[TASK]: Provide a character-exact reproduction of the lines from the line with "## Step 10: D40->L" to the end of the entries.

[RECORDED INFORMATION]:
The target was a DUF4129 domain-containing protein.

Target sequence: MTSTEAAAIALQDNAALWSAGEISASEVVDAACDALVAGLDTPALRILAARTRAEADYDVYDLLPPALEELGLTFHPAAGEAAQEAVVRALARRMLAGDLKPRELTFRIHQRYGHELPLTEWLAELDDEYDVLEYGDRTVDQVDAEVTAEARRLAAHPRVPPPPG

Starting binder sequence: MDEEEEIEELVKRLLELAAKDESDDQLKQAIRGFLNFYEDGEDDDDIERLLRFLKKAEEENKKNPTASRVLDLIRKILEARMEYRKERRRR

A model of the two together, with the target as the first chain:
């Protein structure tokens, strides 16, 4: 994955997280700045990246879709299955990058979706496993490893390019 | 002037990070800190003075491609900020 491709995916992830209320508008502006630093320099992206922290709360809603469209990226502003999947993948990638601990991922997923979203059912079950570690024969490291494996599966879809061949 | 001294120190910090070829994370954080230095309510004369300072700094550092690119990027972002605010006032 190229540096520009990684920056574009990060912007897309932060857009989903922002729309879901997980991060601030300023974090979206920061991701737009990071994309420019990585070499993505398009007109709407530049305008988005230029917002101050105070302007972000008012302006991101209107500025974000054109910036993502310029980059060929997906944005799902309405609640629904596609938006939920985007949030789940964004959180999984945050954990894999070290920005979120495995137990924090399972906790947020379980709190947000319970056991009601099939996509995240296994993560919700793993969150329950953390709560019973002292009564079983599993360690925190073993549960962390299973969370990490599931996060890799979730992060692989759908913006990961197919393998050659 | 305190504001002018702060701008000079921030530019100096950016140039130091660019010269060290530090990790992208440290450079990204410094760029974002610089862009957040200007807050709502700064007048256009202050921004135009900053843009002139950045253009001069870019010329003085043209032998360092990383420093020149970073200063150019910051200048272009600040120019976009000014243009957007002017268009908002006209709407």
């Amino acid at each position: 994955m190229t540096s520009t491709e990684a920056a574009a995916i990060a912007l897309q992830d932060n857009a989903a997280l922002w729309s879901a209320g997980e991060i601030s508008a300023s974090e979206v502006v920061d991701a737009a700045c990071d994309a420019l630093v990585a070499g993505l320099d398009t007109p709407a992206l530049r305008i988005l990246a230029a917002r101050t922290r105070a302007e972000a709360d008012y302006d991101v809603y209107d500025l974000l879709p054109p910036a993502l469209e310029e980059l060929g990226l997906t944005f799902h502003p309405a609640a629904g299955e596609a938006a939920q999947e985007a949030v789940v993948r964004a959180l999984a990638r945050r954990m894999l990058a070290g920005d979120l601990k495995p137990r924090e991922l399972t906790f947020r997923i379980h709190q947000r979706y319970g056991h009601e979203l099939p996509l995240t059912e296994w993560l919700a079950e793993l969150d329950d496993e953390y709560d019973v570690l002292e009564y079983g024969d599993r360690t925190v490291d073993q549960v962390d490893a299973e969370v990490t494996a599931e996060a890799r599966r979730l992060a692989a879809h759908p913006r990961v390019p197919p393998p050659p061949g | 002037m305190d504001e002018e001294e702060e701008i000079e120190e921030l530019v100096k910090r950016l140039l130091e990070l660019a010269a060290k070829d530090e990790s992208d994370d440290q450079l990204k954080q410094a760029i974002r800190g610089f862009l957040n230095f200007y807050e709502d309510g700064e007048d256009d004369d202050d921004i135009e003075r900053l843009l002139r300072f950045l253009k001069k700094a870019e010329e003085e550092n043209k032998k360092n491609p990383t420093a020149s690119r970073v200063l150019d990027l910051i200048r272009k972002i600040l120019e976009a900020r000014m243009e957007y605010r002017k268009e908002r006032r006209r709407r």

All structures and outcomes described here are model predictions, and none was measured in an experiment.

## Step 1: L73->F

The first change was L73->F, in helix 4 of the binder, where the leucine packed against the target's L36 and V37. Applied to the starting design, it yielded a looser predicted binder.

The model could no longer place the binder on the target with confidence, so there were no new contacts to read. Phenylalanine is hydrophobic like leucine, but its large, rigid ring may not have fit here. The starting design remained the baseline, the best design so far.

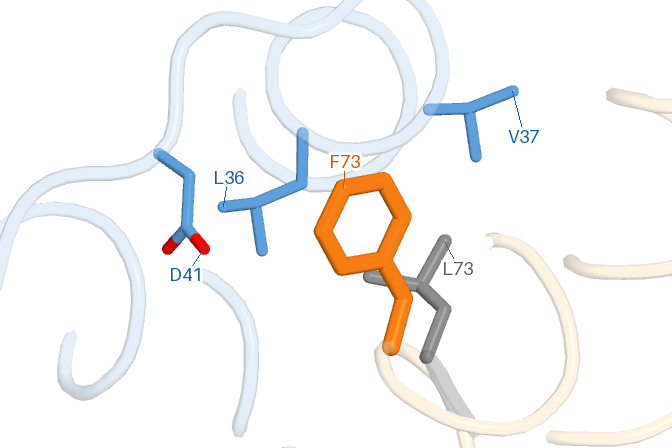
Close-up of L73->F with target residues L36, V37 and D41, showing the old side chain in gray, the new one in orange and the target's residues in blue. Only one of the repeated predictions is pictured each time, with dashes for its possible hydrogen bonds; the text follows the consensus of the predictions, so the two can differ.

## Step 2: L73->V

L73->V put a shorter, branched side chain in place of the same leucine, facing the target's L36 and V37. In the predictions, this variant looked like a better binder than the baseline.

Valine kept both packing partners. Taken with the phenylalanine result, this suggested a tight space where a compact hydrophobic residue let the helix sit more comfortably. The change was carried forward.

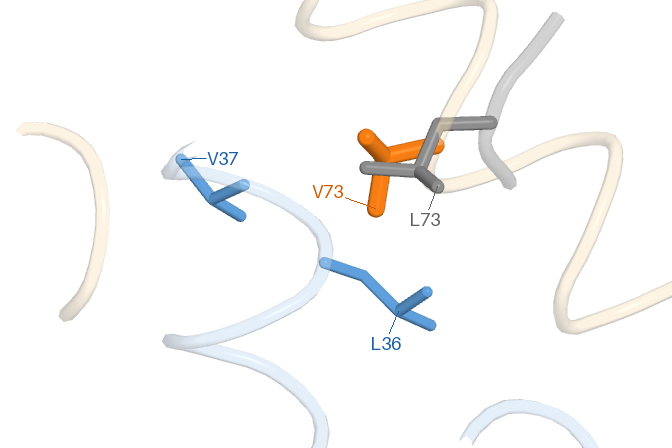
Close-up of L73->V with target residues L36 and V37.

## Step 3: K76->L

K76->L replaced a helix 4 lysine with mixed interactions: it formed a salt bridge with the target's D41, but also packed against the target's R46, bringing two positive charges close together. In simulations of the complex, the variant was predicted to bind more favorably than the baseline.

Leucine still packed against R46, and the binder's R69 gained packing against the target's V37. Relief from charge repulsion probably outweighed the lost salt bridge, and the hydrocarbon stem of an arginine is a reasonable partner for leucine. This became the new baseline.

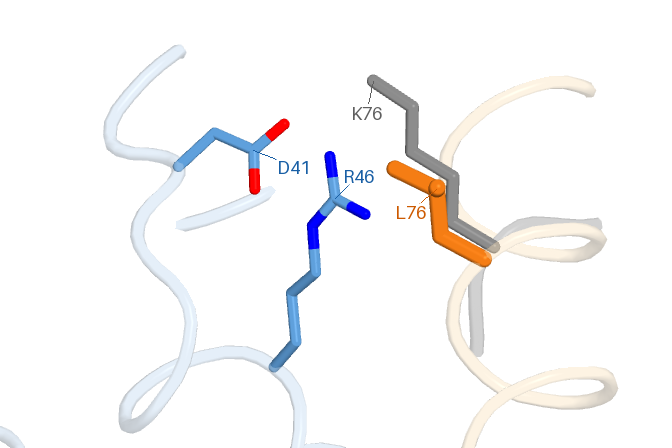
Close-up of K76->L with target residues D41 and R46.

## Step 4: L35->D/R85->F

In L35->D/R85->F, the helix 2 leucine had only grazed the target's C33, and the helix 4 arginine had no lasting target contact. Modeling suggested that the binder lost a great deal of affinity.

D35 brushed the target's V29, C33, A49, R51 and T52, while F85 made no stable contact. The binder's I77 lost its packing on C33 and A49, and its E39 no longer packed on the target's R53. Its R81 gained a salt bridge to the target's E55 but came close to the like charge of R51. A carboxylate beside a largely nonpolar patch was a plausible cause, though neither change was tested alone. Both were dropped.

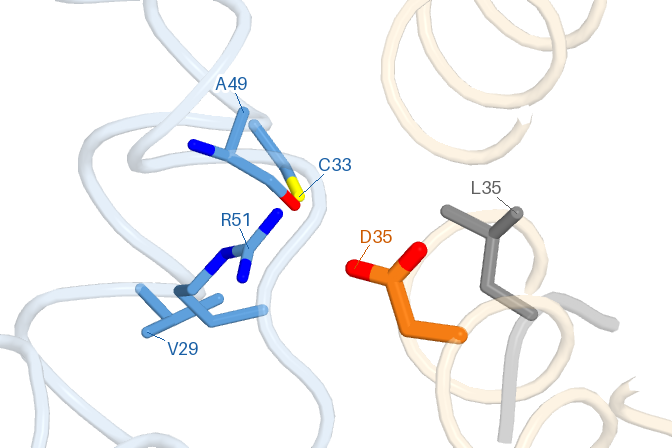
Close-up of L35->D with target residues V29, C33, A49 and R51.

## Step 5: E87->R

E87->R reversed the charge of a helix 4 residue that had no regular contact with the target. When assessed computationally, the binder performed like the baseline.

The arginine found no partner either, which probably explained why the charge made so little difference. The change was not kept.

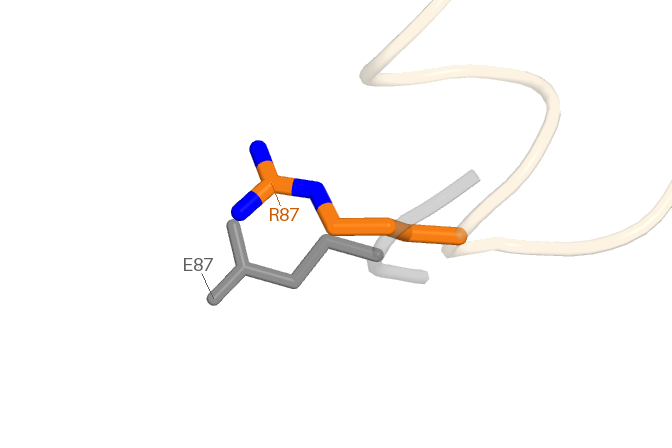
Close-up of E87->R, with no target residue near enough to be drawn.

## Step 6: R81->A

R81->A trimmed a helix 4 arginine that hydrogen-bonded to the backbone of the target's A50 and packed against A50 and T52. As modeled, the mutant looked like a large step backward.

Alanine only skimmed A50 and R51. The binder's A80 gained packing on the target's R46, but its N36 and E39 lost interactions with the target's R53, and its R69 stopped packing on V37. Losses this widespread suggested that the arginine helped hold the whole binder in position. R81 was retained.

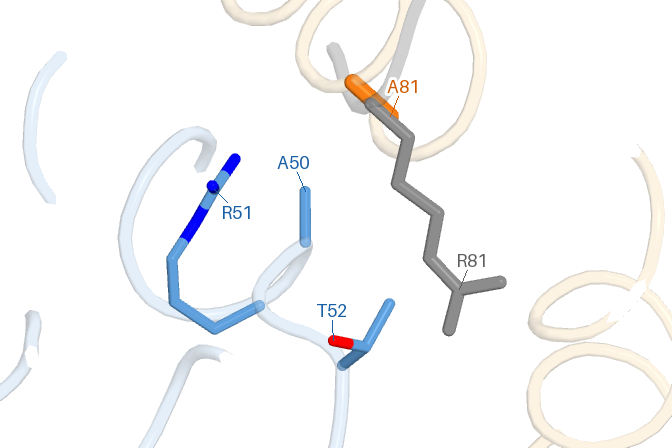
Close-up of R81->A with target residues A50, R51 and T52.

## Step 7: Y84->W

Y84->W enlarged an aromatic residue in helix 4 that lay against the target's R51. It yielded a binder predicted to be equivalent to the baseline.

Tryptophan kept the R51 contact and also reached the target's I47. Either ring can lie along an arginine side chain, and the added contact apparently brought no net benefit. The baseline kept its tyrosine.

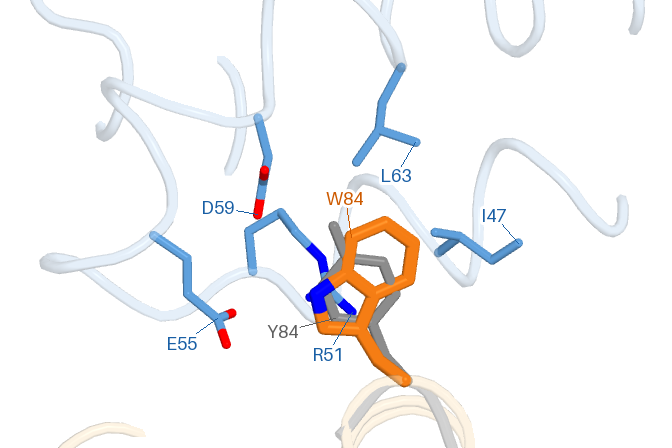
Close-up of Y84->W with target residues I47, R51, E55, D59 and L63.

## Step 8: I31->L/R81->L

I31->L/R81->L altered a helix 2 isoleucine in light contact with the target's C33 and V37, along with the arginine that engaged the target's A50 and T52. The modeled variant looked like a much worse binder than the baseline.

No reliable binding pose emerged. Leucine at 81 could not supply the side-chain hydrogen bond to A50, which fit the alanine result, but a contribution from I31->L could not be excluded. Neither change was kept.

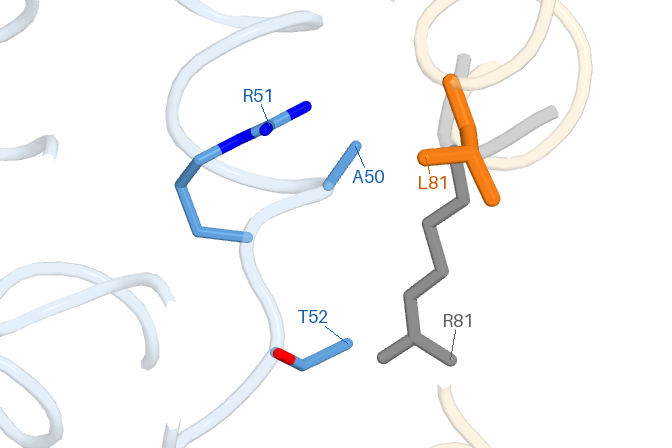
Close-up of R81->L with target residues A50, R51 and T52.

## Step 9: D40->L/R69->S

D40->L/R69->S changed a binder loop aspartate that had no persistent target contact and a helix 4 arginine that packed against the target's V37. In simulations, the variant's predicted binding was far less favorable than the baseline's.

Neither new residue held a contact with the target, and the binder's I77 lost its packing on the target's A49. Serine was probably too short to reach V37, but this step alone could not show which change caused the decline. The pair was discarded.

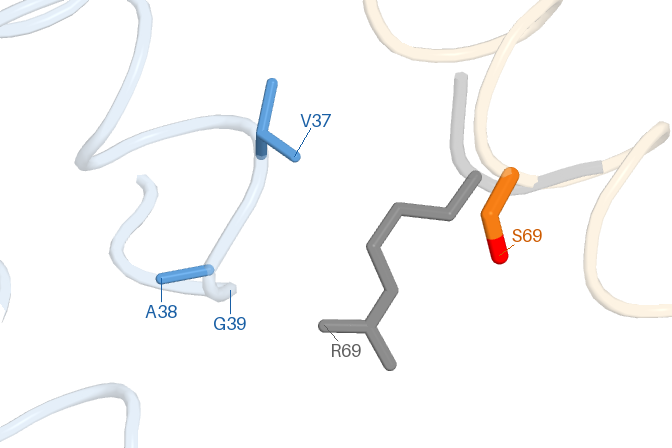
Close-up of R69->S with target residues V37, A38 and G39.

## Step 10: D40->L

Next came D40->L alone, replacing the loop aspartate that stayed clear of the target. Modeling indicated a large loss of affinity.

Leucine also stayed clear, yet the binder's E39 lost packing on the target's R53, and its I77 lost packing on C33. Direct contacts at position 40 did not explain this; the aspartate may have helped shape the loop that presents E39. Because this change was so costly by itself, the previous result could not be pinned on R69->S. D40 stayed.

[SOLUTION TO THE PROBLEM]:
## Step 10: D40->L

Next came D40->L alone, replacing the loop aspartate that stayed clear of the target. Modeling indicated a large loss of affinity.

Leucine also stayed clear, yet the binder's E39 lost packing on the target's R53, and its I77 lost packing on C33. Direct contacts at position 40 did not explain this; the aspartate may have helped shape the loop that presents E39. Because this change was so costly by itself, the previous result could not be pinned on R69->S. D40 stayed.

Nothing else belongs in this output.